YOUR INSTRUCTIONS ▸
Write out, as an exact transcription, the line that has "Biochemist: Does the" and each line after it through the end of the data below.

SOURCE INFORMATION ▸
□ □ □ □
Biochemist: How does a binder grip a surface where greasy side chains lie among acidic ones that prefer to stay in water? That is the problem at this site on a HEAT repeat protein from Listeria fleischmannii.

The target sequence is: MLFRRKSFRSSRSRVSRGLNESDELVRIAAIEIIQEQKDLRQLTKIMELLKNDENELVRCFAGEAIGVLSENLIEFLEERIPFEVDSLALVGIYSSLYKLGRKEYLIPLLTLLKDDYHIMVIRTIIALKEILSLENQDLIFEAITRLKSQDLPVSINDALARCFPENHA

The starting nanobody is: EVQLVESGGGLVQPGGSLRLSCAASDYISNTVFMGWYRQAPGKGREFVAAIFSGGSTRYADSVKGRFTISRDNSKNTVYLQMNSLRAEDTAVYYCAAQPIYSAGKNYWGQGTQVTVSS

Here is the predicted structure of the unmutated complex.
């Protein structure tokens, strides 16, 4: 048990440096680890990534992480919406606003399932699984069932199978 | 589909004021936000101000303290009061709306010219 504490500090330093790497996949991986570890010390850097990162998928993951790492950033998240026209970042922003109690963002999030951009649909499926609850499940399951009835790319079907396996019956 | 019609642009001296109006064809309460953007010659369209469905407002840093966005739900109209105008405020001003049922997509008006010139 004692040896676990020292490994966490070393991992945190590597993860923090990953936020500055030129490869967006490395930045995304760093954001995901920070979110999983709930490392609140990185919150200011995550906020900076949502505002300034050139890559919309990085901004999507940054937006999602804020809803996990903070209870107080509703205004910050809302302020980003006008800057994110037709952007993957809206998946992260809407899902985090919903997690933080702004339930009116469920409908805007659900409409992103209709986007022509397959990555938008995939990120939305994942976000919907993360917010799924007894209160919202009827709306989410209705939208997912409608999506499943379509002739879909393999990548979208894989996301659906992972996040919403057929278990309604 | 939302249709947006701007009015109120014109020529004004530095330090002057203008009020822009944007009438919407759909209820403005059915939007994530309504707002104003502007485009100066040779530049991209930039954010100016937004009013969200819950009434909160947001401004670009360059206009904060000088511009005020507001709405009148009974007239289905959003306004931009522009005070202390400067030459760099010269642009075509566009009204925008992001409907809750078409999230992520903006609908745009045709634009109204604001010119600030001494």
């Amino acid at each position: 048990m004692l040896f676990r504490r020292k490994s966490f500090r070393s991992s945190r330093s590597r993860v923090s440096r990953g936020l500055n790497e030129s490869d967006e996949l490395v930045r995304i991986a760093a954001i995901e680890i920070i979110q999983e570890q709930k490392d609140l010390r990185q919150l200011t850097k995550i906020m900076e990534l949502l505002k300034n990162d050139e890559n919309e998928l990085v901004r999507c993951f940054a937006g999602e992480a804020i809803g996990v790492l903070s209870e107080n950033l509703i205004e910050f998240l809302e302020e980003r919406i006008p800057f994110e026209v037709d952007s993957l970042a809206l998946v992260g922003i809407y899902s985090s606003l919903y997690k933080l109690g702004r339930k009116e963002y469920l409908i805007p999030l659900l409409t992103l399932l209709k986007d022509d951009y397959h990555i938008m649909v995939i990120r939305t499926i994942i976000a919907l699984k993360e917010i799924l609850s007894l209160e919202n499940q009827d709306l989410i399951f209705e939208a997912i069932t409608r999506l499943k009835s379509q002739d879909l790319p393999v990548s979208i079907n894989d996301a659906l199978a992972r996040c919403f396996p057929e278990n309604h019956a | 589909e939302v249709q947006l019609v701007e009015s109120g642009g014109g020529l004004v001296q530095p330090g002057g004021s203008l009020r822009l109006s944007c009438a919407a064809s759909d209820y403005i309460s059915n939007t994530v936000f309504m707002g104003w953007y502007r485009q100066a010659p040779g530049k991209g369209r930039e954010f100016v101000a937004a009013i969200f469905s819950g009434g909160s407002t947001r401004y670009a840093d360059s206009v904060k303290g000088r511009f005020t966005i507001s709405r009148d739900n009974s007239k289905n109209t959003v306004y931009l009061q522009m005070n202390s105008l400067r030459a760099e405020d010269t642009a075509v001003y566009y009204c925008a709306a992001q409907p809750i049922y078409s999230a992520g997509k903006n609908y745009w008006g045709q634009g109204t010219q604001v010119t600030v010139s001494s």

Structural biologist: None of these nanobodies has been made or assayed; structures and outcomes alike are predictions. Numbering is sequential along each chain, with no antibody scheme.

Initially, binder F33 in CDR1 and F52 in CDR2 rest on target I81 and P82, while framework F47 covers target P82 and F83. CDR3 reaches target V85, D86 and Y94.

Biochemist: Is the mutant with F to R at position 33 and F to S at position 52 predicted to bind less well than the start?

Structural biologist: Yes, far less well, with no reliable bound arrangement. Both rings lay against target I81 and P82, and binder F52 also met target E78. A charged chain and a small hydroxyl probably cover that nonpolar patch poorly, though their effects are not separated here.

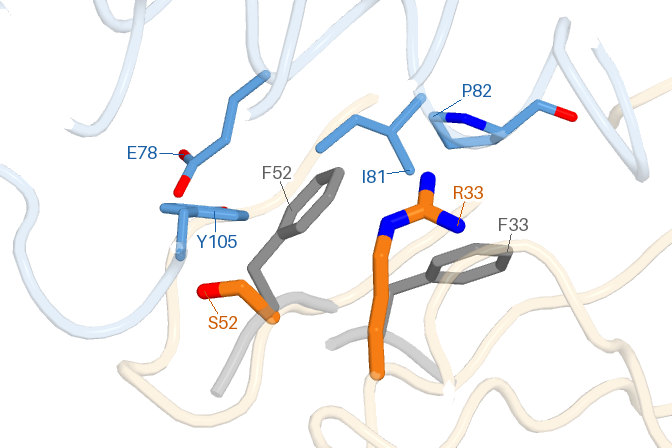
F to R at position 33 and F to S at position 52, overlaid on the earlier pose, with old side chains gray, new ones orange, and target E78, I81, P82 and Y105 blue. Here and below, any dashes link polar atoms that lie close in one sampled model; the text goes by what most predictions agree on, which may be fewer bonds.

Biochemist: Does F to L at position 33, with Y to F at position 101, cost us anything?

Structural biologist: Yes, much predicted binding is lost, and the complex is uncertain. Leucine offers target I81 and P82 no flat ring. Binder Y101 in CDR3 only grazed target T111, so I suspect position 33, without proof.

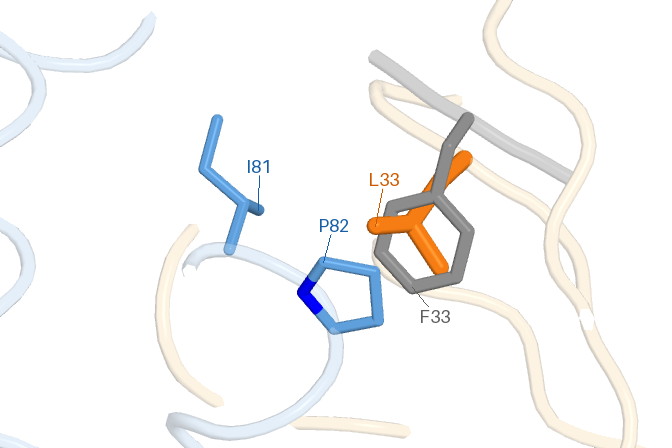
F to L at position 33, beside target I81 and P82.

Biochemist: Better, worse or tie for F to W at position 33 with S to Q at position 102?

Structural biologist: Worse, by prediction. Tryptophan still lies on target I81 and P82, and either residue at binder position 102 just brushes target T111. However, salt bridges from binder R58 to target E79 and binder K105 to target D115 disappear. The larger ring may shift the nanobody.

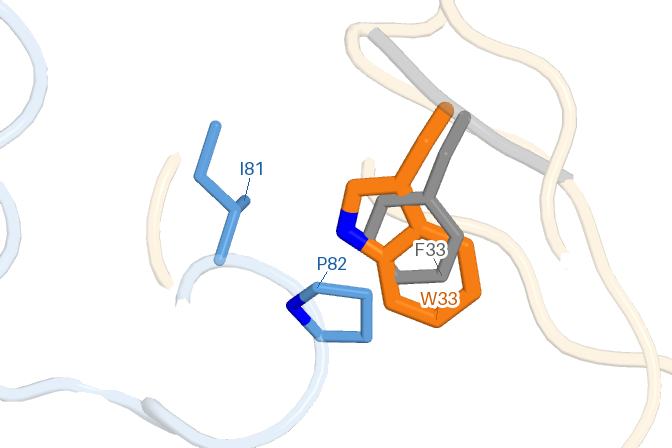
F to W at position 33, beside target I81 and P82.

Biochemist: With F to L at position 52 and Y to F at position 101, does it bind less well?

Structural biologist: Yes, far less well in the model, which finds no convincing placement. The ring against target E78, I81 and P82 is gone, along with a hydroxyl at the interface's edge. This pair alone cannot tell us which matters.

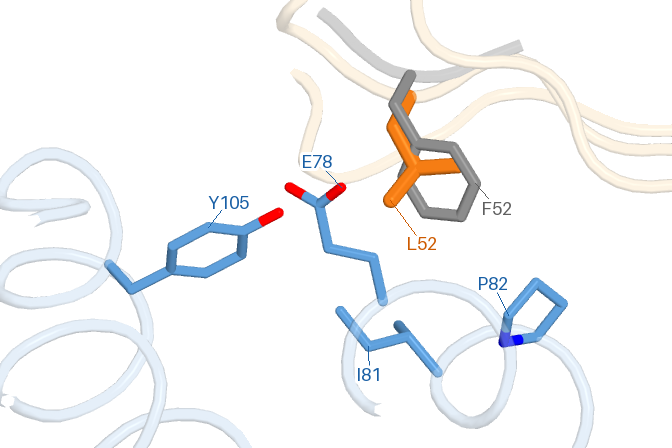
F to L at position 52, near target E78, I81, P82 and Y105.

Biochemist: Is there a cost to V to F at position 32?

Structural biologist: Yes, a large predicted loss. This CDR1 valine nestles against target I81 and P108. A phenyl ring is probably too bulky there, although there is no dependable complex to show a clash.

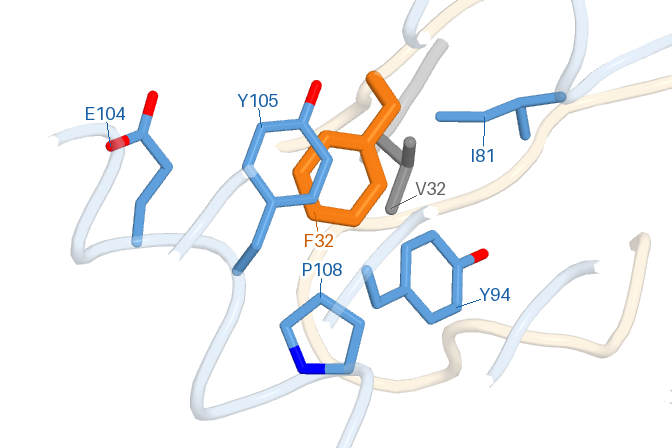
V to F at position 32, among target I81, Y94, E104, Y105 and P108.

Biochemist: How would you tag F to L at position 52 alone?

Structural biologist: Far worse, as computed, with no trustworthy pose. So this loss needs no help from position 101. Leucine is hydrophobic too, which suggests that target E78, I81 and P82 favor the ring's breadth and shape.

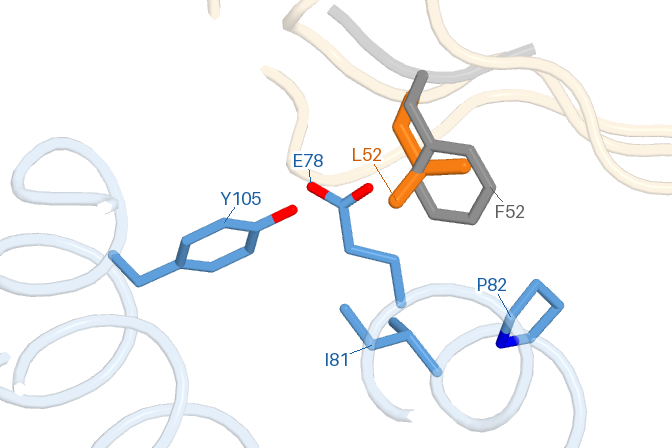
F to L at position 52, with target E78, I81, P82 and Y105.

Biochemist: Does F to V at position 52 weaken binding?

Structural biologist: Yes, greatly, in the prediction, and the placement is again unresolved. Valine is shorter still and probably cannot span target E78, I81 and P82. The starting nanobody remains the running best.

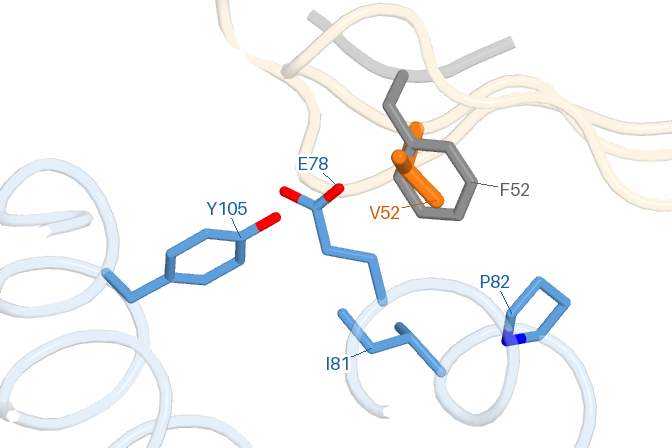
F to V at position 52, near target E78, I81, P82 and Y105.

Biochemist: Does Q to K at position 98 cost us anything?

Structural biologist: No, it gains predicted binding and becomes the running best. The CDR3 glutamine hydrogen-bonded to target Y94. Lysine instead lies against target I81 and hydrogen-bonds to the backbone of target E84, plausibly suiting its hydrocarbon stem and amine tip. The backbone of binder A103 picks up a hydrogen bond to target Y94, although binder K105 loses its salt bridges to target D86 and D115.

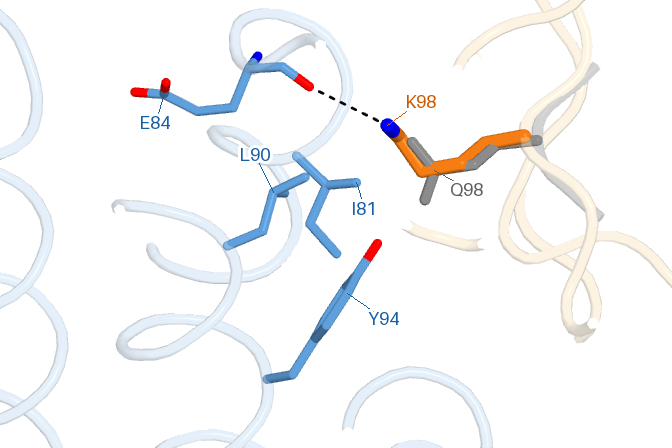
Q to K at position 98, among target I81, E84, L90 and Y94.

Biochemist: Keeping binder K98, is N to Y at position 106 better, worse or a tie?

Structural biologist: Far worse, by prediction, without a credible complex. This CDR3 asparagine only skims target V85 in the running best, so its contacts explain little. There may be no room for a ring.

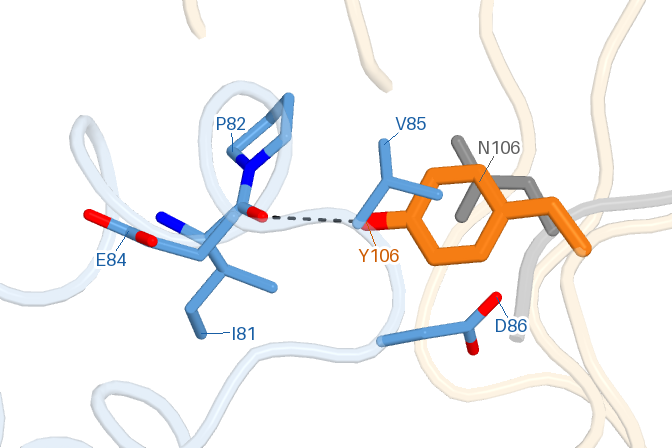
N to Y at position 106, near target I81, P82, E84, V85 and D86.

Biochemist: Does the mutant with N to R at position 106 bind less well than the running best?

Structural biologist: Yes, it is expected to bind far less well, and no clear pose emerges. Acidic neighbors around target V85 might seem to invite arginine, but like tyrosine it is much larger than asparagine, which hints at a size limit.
□ □ □ □
RESPONSE ▸
Biochemist: Does the mutant with N to R at position 106 bind less well than the running best?

Structural biologist: Yes, it is expected to bind far less well, and no clear pose emerges. Acidic neighbors around target V85 might seem to invite arginine, but like tyrosine it is much larger than asparagine, which hints at a size limit.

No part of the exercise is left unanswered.